__Stored data__:
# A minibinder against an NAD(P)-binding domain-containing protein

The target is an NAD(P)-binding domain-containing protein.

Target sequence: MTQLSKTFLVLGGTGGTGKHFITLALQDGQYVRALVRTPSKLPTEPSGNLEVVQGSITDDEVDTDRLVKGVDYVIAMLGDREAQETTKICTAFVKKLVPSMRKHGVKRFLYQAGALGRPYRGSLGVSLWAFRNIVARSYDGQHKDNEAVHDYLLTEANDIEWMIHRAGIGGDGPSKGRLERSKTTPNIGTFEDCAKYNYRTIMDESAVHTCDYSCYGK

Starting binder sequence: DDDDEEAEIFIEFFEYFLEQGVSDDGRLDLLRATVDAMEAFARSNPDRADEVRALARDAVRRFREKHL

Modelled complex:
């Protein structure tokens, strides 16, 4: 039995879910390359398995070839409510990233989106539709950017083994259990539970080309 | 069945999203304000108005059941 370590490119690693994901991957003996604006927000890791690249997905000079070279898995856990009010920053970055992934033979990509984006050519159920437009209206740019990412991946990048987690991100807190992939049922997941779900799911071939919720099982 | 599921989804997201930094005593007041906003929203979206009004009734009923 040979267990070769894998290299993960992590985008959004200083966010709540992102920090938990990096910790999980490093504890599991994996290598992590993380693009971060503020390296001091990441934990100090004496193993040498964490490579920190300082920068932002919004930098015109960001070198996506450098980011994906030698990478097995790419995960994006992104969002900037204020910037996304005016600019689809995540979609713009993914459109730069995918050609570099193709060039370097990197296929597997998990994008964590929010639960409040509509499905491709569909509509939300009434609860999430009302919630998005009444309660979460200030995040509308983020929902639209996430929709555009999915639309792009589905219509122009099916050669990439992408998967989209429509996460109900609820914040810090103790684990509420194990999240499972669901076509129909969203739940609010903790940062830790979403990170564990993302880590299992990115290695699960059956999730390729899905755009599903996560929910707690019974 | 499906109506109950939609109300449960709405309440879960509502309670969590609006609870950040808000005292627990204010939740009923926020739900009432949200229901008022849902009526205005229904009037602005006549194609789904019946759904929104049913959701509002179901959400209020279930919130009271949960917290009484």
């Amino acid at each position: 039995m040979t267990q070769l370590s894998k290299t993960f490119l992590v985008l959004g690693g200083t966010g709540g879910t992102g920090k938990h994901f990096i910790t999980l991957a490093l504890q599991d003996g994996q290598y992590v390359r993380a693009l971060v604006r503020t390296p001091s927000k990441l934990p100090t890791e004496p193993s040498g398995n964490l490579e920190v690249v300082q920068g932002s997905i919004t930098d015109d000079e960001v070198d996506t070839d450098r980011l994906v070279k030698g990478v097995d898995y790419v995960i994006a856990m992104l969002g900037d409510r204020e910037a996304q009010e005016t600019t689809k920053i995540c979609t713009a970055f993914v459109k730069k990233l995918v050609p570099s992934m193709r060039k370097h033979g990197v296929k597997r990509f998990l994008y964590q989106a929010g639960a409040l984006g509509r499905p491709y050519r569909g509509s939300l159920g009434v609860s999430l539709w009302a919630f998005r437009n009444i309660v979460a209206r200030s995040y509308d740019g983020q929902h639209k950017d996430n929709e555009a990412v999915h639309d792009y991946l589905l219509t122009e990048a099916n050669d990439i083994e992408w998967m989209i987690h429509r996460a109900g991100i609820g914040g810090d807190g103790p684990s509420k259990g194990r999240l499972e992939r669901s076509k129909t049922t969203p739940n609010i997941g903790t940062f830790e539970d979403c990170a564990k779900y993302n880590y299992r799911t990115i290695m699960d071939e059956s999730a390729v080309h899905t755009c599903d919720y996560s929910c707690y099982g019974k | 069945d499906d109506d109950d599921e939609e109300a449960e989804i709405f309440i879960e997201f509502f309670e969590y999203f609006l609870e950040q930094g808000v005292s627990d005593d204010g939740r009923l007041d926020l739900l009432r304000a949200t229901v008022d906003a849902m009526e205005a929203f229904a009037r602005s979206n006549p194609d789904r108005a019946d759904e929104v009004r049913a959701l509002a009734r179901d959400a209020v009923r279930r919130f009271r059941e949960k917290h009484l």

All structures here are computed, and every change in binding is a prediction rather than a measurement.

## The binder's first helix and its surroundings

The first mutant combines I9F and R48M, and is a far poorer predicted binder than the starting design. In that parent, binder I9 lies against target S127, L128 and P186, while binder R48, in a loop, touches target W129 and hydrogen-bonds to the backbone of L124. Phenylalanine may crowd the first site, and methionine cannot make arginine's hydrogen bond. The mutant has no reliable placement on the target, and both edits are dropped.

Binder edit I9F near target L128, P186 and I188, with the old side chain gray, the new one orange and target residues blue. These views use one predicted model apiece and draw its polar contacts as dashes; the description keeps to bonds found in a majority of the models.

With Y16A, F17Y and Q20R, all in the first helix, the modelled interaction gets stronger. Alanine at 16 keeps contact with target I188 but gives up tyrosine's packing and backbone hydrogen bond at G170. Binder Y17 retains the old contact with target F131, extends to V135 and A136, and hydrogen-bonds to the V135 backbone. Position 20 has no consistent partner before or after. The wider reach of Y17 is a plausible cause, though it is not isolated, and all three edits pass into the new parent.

* * *

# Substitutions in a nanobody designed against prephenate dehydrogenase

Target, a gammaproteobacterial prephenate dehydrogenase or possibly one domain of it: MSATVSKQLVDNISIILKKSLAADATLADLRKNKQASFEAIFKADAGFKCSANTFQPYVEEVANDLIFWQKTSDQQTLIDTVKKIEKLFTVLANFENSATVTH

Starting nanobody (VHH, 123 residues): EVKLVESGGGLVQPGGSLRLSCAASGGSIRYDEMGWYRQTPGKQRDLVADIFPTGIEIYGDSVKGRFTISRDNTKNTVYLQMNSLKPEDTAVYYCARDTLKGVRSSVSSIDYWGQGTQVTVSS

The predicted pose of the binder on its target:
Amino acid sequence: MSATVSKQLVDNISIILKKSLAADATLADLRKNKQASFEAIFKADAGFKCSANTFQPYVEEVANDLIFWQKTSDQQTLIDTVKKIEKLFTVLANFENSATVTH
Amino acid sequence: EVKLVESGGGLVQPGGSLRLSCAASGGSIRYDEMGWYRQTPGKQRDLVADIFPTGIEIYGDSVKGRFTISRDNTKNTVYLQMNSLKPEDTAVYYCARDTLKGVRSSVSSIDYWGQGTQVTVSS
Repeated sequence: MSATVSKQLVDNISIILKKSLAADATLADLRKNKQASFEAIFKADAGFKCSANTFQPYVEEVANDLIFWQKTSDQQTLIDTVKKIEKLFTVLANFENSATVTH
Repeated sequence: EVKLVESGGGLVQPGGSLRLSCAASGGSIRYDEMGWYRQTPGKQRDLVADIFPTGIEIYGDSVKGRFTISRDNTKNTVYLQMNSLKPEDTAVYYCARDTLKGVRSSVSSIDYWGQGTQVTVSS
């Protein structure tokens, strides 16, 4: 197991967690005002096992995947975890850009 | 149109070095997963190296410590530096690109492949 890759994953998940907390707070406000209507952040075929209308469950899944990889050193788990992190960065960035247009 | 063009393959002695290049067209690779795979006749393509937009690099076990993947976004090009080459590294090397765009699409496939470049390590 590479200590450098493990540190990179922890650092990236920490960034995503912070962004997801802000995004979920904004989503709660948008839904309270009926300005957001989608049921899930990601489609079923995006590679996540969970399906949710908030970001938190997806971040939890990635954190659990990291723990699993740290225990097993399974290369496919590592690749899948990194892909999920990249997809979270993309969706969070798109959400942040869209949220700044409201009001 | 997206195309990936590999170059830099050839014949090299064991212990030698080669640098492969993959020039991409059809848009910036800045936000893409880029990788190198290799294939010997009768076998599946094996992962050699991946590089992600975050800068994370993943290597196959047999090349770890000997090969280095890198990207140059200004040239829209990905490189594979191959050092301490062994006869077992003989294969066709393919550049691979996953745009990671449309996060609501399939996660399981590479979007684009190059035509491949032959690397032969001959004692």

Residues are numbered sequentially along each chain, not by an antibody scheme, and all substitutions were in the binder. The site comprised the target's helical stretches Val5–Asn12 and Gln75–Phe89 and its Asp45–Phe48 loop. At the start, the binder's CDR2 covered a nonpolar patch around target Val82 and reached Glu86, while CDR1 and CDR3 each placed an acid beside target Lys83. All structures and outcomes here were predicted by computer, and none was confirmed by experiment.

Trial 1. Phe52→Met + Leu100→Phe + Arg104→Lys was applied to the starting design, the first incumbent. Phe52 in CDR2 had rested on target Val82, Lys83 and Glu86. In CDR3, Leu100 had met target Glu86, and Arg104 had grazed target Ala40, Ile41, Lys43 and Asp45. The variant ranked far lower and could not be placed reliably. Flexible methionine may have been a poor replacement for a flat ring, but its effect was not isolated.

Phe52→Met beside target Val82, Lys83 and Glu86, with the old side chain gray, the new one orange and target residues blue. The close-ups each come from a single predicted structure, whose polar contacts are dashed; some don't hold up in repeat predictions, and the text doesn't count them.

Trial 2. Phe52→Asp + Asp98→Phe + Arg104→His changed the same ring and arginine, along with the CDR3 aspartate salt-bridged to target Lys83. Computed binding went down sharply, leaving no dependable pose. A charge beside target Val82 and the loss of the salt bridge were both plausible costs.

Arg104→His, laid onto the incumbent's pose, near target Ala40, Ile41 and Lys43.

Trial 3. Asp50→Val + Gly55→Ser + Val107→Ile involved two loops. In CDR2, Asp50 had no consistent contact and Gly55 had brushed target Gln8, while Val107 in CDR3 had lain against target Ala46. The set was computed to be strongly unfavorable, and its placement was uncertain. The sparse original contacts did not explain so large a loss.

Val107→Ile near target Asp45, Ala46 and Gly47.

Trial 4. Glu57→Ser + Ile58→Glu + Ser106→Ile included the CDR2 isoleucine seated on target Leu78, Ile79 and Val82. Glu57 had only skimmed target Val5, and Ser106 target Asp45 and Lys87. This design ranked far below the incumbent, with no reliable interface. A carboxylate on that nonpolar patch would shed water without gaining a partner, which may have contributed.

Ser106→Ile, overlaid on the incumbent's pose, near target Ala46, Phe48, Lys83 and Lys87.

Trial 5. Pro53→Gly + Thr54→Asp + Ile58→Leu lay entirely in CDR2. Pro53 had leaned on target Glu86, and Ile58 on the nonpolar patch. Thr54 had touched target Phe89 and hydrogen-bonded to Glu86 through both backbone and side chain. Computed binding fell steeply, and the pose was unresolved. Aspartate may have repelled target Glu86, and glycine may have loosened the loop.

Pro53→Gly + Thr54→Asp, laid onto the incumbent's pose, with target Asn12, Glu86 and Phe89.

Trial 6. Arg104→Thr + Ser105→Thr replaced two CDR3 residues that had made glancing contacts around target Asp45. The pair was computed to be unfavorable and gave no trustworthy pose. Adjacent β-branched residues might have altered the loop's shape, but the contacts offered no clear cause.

__Assigned task__: Out of the data above, give again only the lines starting at the one holding "Trial 5. Pro53→Gly" and ending at the one holding "Pro53→Gly + Thr54→Asp, laid", unchanged.

__Solution to this problem__:
Trial 5. Pro53→Gly + Thr54→Asp + Ile58→Leu lay entirely in CDR2. Pro53 had leaned on target Glu86, and Ile58 on the nonpolar patch. Thr54 had touched target Phe89 and hydrogen-bonded to Glu86 through both backbone and side chain. Computed binding fell steeply, and the pose was unresolved. Aspartate may have repelled target Glu86, and glycine may have loosened the loop.

Pro53→Gly + Thr54→Asp, laid onto the incumbent's pose, with target Asn12, Glu86 and Phe89.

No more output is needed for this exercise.